(Records excerpted from a collection)
• • •

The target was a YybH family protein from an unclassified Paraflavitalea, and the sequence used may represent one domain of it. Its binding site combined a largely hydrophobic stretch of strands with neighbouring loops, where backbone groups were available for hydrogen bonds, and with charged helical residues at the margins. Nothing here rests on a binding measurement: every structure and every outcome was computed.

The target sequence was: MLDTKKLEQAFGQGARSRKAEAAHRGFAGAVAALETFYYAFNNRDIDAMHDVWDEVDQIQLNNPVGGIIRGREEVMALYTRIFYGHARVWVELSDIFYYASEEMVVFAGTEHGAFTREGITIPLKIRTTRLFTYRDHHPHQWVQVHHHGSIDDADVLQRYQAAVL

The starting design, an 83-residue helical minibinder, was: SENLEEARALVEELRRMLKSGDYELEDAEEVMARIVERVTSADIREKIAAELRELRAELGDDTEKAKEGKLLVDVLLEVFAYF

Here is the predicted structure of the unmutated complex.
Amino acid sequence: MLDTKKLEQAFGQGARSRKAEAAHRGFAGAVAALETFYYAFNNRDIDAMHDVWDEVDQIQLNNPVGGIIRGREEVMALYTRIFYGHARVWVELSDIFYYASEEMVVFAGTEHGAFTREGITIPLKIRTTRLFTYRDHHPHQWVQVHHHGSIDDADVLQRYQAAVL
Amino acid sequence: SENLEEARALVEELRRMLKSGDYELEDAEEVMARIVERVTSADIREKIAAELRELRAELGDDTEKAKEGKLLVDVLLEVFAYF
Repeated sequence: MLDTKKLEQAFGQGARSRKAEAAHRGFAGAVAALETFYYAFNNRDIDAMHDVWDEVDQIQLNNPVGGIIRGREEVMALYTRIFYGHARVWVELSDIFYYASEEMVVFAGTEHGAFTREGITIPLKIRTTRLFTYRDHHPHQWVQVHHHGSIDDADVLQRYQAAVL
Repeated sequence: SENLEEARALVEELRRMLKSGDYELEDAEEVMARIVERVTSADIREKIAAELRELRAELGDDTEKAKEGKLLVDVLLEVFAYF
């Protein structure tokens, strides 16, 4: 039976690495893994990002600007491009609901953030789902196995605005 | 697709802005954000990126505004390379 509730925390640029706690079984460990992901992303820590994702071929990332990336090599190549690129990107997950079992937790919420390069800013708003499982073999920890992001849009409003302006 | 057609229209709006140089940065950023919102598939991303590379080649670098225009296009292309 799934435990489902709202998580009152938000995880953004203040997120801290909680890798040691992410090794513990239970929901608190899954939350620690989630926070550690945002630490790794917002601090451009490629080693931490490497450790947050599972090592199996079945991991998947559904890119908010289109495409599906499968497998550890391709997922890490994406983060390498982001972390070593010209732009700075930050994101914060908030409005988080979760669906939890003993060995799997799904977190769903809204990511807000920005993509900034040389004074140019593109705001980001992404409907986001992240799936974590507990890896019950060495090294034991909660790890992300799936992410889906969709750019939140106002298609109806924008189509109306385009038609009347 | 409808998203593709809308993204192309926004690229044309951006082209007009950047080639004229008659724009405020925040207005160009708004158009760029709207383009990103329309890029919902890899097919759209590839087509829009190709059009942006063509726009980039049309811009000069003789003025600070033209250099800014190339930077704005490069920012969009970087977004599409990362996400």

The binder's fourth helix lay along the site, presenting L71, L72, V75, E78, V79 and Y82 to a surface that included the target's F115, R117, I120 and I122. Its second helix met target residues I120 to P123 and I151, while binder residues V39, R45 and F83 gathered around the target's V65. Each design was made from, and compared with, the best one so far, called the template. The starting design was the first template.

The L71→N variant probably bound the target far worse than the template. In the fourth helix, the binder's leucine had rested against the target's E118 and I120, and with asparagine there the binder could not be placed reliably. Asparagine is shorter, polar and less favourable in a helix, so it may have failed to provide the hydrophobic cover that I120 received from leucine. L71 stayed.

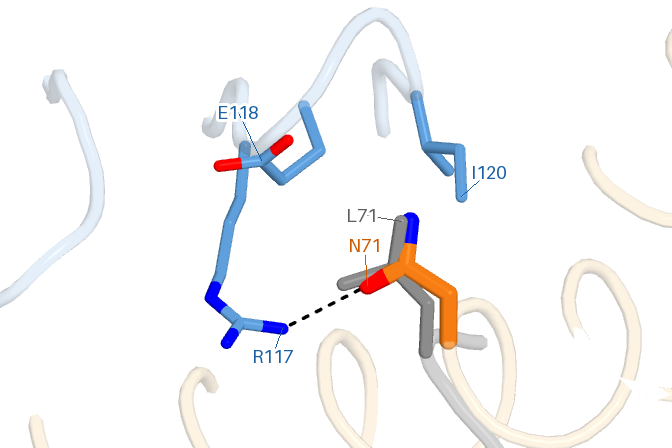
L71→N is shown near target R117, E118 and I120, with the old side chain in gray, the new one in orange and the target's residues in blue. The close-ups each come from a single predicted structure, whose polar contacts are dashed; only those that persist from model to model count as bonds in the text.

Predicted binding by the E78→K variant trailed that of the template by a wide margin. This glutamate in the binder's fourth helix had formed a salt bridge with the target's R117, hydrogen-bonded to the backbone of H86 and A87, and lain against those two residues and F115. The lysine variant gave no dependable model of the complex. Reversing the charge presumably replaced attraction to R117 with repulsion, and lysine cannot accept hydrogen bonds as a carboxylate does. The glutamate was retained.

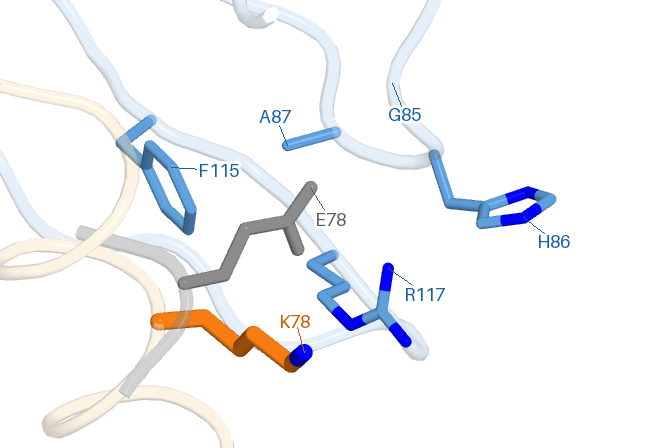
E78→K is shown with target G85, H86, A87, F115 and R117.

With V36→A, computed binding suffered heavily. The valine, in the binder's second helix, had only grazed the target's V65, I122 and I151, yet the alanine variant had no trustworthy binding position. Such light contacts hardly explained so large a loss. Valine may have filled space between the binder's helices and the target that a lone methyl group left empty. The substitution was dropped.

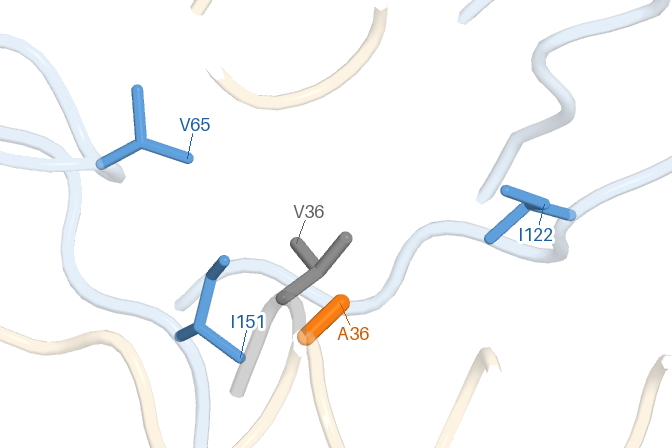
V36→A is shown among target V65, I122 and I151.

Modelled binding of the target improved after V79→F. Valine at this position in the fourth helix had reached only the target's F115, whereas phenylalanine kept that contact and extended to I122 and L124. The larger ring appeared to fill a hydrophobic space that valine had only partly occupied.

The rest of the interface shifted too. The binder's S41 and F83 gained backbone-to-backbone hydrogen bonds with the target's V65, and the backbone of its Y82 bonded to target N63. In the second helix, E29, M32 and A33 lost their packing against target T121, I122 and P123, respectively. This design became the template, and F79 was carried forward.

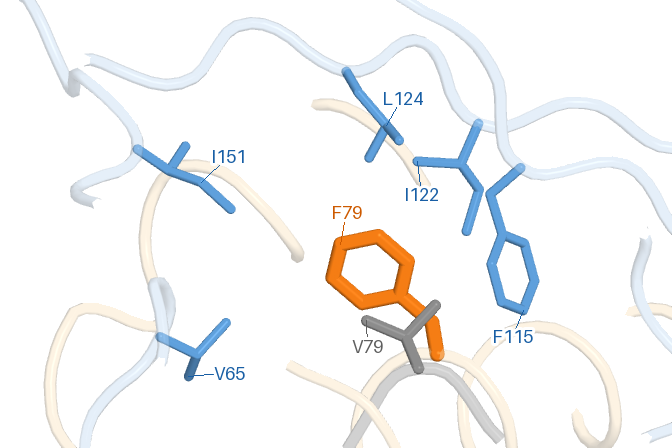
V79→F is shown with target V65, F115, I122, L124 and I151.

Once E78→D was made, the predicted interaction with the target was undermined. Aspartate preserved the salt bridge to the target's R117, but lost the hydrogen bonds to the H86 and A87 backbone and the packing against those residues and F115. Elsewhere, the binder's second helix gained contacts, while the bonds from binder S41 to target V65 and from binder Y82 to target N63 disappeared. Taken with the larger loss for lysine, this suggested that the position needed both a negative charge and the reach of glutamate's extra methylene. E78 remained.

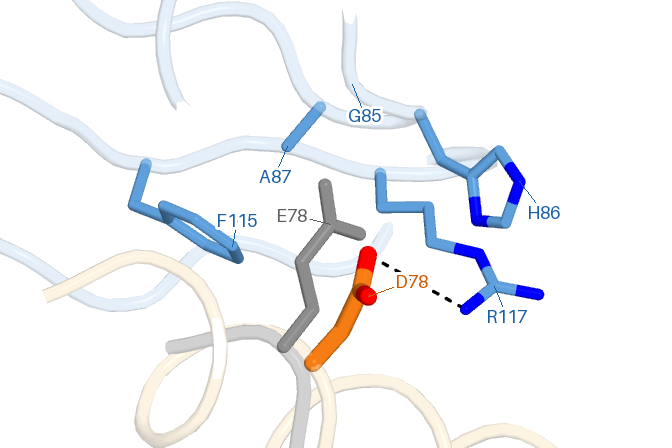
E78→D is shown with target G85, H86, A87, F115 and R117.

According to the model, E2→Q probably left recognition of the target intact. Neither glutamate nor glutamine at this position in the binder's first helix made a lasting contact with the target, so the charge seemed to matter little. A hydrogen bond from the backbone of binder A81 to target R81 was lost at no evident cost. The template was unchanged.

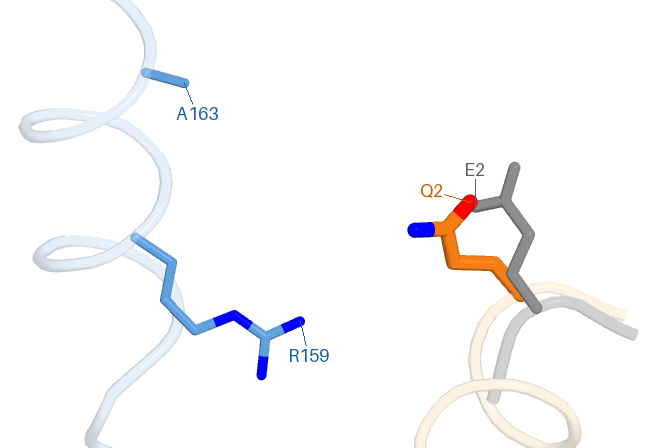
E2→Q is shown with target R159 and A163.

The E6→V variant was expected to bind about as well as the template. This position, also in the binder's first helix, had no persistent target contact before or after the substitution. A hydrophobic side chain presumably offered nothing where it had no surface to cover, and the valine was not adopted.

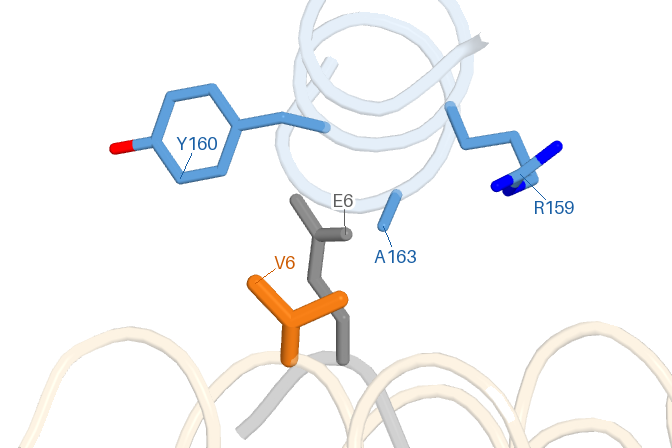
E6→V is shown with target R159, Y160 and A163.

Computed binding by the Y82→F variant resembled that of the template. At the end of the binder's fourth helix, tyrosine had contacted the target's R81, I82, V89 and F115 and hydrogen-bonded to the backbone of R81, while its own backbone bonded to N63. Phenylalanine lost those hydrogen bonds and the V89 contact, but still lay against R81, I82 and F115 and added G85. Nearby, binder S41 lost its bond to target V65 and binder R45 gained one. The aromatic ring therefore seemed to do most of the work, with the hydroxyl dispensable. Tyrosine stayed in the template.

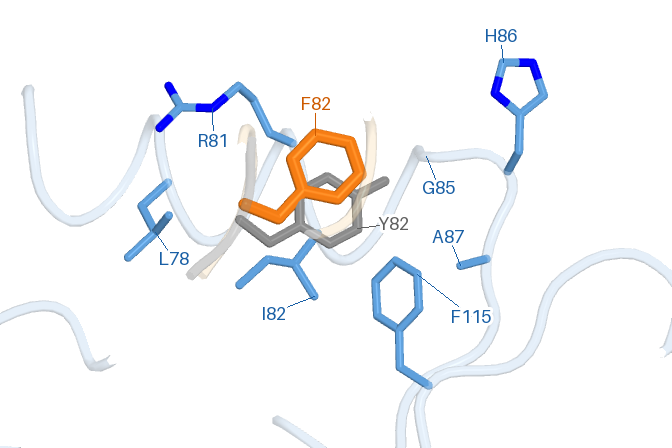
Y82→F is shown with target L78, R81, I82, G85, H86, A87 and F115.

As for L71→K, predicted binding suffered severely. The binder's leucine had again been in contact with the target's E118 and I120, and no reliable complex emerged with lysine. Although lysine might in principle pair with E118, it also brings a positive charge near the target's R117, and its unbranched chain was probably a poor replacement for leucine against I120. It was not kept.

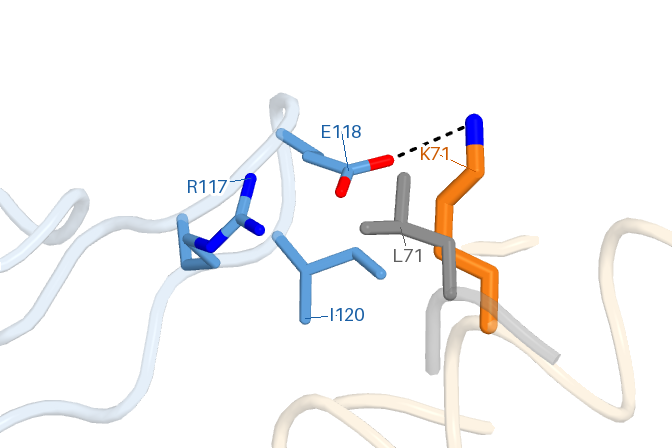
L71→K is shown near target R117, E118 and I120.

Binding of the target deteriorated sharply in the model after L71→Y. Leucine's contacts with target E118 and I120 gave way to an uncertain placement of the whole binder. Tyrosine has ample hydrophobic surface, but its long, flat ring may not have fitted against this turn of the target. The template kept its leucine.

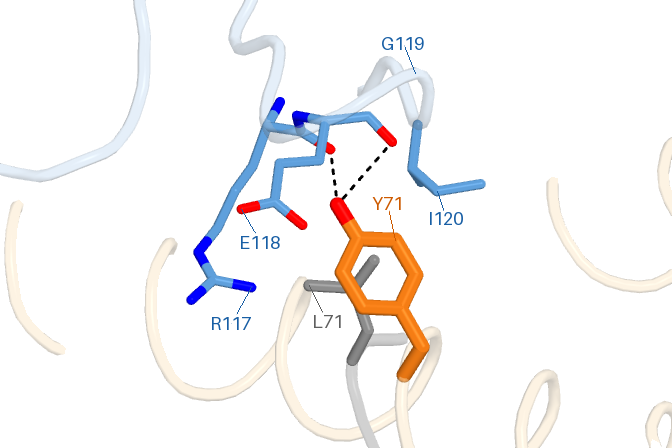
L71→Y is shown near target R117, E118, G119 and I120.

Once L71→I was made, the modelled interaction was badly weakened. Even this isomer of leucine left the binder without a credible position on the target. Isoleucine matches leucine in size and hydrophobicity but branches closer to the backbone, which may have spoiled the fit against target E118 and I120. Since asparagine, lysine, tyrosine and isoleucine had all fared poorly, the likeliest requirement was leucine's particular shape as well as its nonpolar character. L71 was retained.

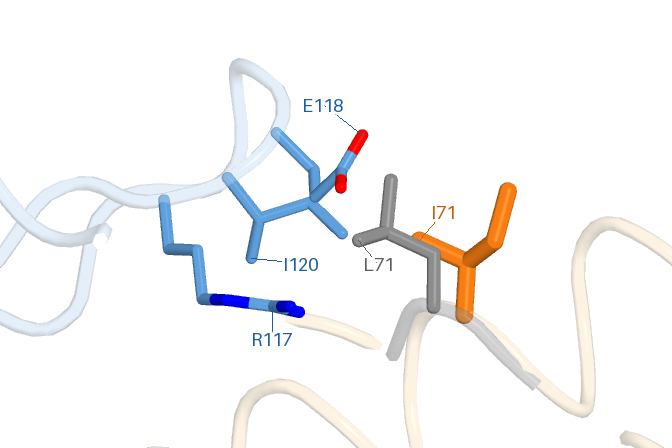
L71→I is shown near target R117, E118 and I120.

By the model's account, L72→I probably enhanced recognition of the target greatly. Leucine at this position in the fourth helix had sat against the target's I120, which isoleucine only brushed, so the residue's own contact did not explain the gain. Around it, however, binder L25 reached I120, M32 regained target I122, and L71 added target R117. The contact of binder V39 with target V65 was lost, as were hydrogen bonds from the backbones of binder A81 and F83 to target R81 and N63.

• • •

▶ _EXERCISE INSTRUCTIONS_:
Look for the string "Repeated" in the records, and copy every line where it is found.

▶ _ANSWER SECTION_:
Repeated sequence: MLDTKKLEQAFGQGARSRKAEAAHRGFAGAVAALETFYYAFNNRDIDAMHDVWDEVDQIQLNNPVGGIIRGREEVMALYTRIFYGHARVWVELSDIFYYASEEMVVFAGTEHGAFTREGITIPLKIRTTRLFTYRDHHPHQWVQVHHHGSIDDADVLQRYQAAVL
Repeated sequence: SENLEEARALVEELRRMLKSGDYELEDAEEVMARIVERVTSADIREKIAAELRELRAELGDDTEKAKEGKLLVDVLLEVFAYF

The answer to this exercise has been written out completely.